Search the listing below for the word "contacts", and copy every line in which it turns up.
-------- Input material --------
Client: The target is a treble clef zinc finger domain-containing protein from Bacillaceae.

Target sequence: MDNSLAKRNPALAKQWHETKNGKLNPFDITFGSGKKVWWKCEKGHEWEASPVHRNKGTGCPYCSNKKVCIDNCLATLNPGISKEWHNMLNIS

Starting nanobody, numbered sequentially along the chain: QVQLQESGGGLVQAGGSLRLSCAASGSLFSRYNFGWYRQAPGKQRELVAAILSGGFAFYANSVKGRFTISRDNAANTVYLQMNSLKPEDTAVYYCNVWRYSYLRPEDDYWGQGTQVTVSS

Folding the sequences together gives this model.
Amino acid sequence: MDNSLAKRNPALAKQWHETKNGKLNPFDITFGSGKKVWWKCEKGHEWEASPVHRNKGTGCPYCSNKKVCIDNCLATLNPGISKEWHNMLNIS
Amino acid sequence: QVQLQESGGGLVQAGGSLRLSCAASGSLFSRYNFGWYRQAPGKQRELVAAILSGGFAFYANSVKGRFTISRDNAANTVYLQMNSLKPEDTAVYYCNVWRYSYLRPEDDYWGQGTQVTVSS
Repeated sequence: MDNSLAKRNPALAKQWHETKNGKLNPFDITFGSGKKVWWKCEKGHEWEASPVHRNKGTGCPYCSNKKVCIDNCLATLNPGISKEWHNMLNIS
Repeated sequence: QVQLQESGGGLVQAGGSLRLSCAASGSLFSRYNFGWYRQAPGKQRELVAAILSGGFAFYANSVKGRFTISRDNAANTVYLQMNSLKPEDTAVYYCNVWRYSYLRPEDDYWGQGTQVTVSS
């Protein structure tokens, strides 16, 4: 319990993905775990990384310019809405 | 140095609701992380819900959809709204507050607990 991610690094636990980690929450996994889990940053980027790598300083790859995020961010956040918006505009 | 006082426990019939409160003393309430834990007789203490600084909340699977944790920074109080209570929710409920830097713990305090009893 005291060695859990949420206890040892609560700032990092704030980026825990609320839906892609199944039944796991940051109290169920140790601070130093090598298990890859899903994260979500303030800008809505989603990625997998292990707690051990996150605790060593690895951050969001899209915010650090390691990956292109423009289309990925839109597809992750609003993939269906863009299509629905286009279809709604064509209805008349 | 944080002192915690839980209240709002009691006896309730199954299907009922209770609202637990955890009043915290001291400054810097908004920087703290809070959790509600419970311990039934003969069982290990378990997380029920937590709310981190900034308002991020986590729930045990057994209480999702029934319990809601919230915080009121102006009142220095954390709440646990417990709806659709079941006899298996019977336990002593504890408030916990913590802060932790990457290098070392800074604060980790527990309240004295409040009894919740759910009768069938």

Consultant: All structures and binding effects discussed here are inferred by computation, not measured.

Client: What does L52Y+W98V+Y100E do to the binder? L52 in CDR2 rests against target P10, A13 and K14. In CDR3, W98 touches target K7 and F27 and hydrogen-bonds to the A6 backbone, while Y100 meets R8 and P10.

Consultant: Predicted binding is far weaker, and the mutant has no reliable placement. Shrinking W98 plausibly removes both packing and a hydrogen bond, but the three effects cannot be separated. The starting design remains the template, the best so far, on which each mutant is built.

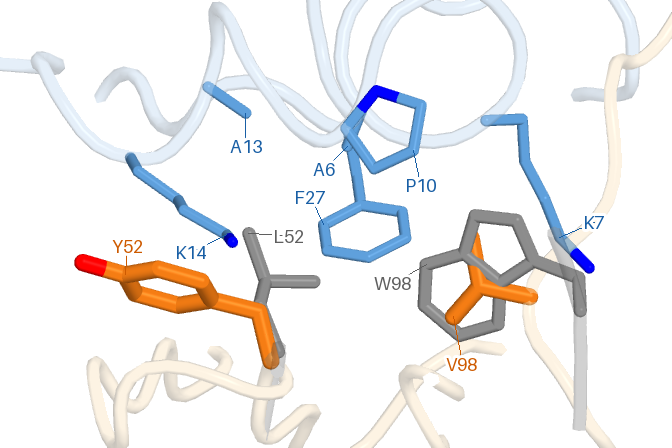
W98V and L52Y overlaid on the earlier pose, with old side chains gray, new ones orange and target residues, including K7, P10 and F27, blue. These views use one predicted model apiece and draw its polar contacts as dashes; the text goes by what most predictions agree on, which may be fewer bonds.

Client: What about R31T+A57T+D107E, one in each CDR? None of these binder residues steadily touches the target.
--------
-------- Input material --------
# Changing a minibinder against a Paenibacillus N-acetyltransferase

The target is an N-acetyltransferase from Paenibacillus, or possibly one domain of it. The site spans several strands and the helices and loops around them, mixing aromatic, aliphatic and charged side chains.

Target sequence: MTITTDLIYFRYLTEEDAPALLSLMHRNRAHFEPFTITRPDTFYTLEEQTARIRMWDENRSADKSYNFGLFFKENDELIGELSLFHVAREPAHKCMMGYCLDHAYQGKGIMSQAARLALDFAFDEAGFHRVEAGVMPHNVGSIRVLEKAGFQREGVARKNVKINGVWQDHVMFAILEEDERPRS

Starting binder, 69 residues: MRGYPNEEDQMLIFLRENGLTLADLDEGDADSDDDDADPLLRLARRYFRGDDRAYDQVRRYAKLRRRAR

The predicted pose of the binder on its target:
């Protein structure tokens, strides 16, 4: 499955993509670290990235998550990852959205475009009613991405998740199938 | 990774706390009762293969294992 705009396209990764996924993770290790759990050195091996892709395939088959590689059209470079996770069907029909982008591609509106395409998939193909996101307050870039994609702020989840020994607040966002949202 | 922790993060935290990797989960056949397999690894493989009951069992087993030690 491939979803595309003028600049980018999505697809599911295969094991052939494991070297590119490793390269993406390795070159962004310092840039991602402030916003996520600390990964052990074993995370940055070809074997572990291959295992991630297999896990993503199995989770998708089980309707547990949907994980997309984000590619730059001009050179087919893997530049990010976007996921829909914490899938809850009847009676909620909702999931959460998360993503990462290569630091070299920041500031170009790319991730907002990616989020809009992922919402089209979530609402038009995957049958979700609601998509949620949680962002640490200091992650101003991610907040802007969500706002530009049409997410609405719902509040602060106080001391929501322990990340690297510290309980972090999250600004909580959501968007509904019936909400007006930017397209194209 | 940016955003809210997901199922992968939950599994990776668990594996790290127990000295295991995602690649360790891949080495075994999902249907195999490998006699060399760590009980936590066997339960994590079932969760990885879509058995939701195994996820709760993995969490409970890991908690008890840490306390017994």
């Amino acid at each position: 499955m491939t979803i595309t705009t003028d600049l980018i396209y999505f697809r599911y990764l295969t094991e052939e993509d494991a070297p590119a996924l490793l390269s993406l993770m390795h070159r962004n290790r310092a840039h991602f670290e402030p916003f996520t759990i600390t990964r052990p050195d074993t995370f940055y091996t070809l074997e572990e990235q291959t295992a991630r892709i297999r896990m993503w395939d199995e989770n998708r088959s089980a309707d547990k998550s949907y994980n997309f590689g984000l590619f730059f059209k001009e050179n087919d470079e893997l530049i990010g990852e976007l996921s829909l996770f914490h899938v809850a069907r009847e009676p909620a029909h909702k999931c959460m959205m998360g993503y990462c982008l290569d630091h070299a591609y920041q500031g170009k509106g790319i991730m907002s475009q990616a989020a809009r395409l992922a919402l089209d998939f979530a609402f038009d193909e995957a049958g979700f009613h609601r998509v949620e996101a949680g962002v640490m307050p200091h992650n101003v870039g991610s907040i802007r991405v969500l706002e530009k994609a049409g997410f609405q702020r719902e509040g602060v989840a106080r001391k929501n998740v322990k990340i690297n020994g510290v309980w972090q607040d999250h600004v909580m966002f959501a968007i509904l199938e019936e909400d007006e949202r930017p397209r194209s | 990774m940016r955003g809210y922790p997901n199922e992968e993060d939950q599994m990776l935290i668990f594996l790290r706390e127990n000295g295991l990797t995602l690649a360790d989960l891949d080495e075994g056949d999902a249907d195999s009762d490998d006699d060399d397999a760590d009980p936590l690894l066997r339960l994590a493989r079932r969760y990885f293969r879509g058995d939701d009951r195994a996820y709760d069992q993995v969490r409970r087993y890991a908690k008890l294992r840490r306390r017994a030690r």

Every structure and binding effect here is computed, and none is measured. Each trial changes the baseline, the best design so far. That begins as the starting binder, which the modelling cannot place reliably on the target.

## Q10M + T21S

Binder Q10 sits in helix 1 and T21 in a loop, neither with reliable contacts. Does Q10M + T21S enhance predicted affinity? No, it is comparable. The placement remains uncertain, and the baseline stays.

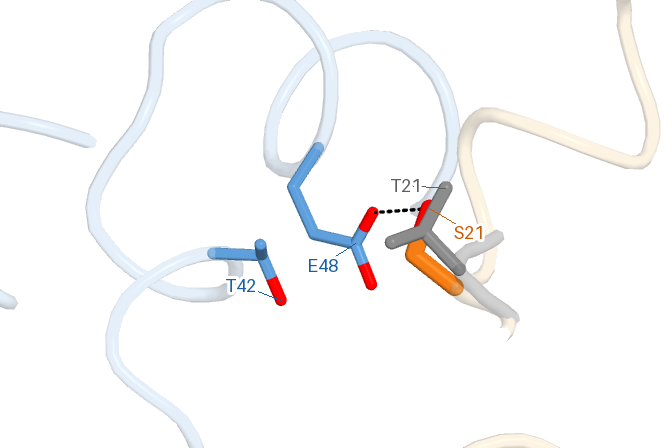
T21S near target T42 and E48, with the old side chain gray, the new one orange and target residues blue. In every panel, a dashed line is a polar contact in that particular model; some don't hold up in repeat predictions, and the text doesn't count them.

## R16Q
--------
# Answer to this task
W98V and L52Y overlaid on the earlier pose, with old side chains gray, new ones orange and target residues, including K7, P10 and F27, blue. These views use one predicted model apiece and draw its polar contacts as dashes; the text goes by what most predictions agree on, which may be fewer bonds.
Binder Q10 sits in helix 1 and T21 in a loop, neither with reliable contacts. Does Q10M + T21S enhance predicted affinity? No, it is comparable. The placement remains uncertain, and the baseline stays.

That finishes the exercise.